THE DANGERS OF NEGATIVE INTEREST RATES AND A CASHLESS ECONOMY

The recent gyrations in the stock market and the uncertainties surrounding American trade policies with China and other parts of the world have raised the question of when the next recession will inevitably follow the current economic recovery from the 2008-9 financial crisis. In the face of a future economic downturn, some economic policy analysts are already making the case for central banks to use negative interest rates to dampen and shorten the impact of any economy-wide decline in output and employment that may be ahead.

Not surprisingly, much of the speculation concerning the power of government to mitigate, if not prevent, an economic downturn surrounds the usual debates over the potentials of monetary and fiscal policy. Harvard University economist Kenneth Rogoff, in a recent article, “Central Bankers’ Fiscal Constraints” (January 4, 2019), downplays the efficacy of taxing and spending tools, and highlights, instead, the continuing crucial role of monetary policy and interest rate manipulation.

The Limits on Implementing Fiscal Policy

With nominal interest rates in the United States and some other places around the world still at historical lows (even in the face of recent Federal Reserve rate increases), Rogoff points out that many central bankers hope that more direct fiscal policy will carry the weight of countercyclical activities in the face of any serious recession that may come.

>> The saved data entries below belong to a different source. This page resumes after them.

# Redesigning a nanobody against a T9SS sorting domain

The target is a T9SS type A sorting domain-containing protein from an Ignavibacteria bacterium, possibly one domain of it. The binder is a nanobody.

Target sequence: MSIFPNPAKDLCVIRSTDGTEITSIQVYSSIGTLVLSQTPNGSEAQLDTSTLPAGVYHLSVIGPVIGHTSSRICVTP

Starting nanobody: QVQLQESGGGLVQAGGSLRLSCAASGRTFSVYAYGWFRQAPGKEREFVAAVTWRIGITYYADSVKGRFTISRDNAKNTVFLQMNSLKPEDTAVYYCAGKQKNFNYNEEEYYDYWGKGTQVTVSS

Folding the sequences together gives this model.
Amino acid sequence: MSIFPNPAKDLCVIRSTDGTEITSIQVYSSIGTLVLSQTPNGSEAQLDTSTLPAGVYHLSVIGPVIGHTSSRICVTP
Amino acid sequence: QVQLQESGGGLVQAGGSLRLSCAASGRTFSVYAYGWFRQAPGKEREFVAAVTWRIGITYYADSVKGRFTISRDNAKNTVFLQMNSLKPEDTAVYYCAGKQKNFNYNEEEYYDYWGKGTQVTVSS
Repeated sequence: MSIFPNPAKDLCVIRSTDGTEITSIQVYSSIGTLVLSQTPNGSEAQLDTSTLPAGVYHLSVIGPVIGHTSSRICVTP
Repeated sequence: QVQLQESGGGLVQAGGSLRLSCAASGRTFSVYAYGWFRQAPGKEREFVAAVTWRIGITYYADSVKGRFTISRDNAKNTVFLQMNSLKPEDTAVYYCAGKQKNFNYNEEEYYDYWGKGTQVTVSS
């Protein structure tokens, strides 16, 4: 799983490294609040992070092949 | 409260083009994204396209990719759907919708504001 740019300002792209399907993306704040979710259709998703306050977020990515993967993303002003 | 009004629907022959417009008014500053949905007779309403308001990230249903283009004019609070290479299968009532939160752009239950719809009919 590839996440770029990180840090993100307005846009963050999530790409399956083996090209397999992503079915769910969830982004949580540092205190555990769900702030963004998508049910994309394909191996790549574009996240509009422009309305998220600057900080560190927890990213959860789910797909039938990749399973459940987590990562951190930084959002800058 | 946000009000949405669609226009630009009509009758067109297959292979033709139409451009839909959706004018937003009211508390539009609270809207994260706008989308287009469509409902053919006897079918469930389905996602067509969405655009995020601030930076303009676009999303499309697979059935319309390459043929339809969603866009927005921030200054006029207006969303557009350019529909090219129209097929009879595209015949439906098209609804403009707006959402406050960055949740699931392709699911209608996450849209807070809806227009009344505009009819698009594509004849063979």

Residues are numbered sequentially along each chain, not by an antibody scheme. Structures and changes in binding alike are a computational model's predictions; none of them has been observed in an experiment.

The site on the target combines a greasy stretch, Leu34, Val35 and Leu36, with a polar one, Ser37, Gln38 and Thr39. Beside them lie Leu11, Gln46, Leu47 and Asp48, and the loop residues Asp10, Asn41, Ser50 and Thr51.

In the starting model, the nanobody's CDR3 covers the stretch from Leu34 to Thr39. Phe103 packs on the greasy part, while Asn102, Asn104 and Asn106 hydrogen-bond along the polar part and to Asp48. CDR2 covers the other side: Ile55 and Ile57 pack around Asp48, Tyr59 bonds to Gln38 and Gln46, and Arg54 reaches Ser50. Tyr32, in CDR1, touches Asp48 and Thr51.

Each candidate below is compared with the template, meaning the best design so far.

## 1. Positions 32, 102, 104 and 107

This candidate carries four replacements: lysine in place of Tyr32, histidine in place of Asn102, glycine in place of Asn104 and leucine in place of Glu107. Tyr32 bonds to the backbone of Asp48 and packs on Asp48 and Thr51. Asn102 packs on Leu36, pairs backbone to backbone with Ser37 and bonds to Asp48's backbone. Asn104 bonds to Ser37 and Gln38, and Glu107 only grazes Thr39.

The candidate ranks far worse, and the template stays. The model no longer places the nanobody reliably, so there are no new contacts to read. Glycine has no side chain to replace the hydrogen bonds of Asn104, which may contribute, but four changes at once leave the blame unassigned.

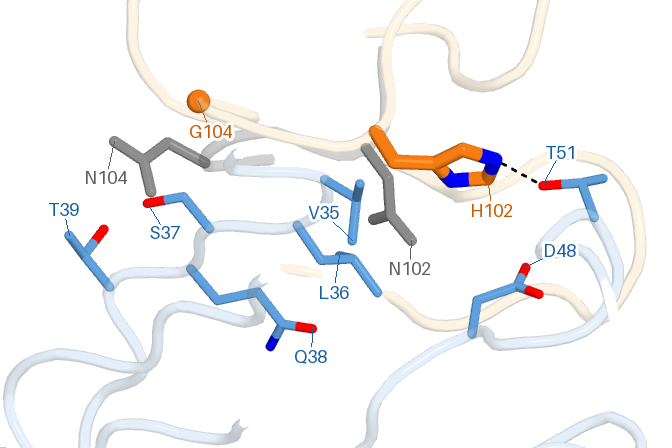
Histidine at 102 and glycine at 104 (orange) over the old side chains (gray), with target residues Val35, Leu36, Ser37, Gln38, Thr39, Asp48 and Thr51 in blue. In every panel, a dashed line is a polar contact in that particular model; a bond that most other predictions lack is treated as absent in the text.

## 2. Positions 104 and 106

But he points out that in the American system of government, there is little immediate flexibility to enable agreement upon and introduction of tax cuts or spending increases that might be effective in holding back the recessionary trends in a timely fashion. Fiscal changes must work their way through and be passed by Congress, then signed by the president, and finally implemented by various government agencies. The entire process normally can take a long time, during which a recession could get increasingly worse.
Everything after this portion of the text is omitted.